Sunday, April 29, 2018

Local Rarity

A Barn Owl floated across Stalmine Moss but that wasn't the reason to stop. I’d heard a local rarity singing from the same spot where I saw a couple of the creatures in deepest winter. It was a Corn Bunting, that once abundant bird of local farmland but now a very occasional sight. 

Corn Bunting 

Counts of Corn Buntings are now desperately low. There are hardly any local breeding records and pitifully low numbers in wintertime when we might expect a few to feed on farmland stubble.

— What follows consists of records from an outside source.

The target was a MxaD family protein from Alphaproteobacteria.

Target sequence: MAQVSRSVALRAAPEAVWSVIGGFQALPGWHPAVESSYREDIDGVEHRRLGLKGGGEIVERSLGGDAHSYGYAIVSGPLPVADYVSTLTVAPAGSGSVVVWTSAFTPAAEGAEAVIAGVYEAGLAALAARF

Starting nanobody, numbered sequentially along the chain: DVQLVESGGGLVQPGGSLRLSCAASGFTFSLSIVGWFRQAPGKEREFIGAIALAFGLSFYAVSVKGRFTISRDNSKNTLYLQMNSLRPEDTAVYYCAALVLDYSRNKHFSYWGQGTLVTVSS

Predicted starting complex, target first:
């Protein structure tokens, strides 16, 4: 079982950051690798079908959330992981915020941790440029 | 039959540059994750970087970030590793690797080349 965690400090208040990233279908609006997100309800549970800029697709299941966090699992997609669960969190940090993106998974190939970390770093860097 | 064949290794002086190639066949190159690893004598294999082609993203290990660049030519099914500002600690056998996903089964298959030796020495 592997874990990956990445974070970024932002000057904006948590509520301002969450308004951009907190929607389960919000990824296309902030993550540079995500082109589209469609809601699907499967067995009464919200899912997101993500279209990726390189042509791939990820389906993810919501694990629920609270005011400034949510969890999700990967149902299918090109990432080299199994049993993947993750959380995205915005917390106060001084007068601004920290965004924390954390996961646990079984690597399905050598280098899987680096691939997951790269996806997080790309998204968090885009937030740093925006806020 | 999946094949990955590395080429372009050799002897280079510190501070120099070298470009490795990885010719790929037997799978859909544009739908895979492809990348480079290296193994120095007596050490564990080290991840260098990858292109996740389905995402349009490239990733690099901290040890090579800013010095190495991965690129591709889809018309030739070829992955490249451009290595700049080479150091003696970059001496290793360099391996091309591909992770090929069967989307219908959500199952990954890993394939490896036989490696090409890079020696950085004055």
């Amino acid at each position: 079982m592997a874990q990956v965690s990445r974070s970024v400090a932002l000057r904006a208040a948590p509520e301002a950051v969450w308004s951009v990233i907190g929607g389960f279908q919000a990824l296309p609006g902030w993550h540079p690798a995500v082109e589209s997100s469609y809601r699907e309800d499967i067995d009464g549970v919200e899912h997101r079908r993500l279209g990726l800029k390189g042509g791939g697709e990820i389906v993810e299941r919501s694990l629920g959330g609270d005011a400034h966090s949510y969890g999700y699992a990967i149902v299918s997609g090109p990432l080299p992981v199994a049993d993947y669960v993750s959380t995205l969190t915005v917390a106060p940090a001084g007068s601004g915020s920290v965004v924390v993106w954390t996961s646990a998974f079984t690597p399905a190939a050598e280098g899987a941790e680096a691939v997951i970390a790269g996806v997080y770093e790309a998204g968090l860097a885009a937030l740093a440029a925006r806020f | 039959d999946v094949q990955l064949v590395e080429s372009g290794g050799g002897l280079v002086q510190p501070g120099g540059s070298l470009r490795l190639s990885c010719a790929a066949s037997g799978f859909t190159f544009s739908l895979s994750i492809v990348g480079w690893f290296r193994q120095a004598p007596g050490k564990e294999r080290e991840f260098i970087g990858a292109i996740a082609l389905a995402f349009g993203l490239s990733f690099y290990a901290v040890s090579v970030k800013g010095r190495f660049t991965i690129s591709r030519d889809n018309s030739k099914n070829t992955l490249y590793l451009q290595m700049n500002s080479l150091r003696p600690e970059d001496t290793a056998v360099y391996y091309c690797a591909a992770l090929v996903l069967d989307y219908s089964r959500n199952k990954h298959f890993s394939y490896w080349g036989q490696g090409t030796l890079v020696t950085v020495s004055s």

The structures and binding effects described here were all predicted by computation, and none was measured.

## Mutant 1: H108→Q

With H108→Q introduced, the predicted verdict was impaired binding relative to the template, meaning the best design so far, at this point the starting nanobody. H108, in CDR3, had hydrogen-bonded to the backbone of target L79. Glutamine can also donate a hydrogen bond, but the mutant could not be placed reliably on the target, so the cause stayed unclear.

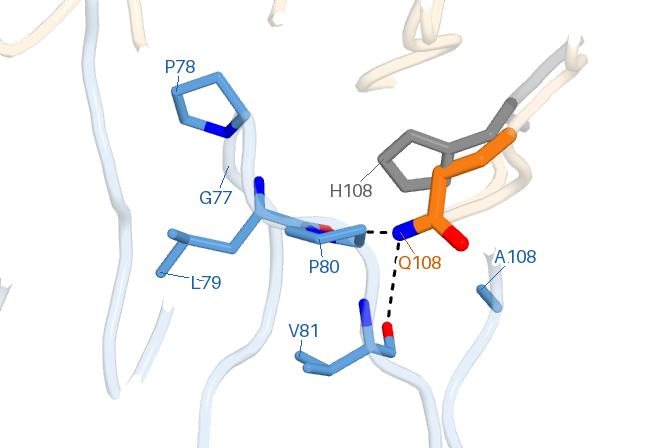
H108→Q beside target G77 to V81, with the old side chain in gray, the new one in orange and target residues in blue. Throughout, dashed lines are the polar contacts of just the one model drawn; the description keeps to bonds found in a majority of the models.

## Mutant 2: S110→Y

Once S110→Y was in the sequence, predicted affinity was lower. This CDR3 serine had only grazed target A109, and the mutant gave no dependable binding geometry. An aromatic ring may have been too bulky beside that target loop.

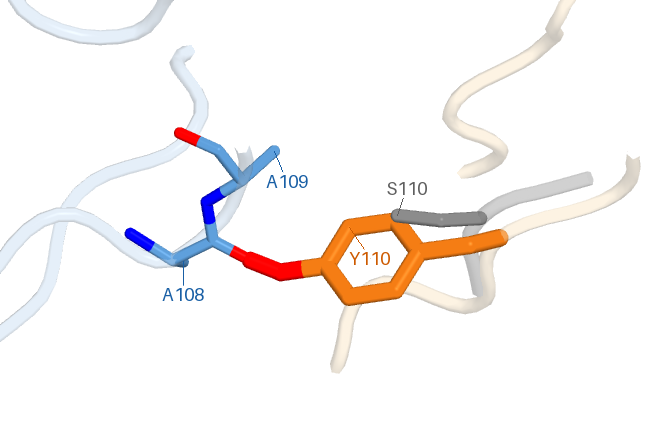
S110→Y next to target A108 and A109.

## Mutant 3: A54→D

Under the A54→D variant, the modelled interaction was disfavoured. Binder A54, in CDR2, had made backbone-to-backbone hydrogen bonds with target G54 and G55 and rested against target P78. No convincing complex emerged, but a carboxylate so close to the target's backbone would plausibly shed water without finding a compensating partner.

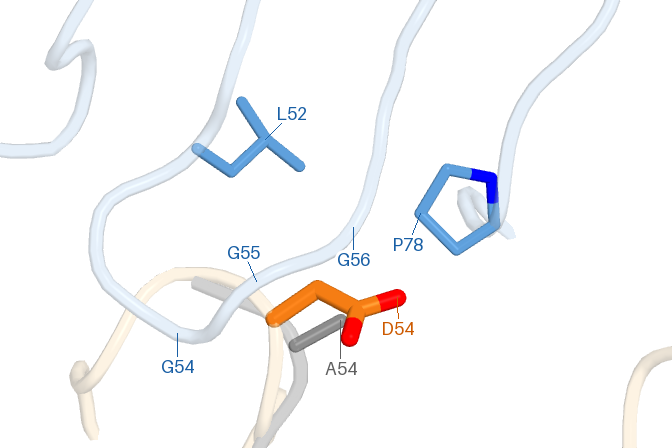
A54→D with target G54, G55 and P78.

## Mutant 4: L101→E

Therein lies the problem. 

Not too many moons ago the Fylde was a summer arable landscape of growing vegetables followed by views of autumn and winter stubble, fields of waste and weed seeds left from the harvest that kept myriads of buntings and finches alive through the winter.  Those same fields are now grass and silage for sheep and cows, meat the only food that most people eat since abandoning live vegetables. Big Mac and the like have a lot to answer for. 

I read an article recently that suggested cooking skills may die out completely in the next two generations because we Brits are losing interest. Although we declare ourselves too busy to cook from scratch, opting instead for takeaways and factory food, we have plenty of time to watch TV.  The national obsession with cookery shows and watching other people prepare food on TV does not prompt us to actually cook anything other than microwaved ready meals or beans on toast. A home-made steak and kidney pie is now as rare as hens-teeth in Kentucky Fried Britain.

I digress. Back to the birds. There was a scratchy singing Whitethroat too, one of 8/10 seen this morning; so at last they have arrived. Likewise a few more Swallows scattered around farms, 30+ in total but still very few House Martins, the latter still in single figures. 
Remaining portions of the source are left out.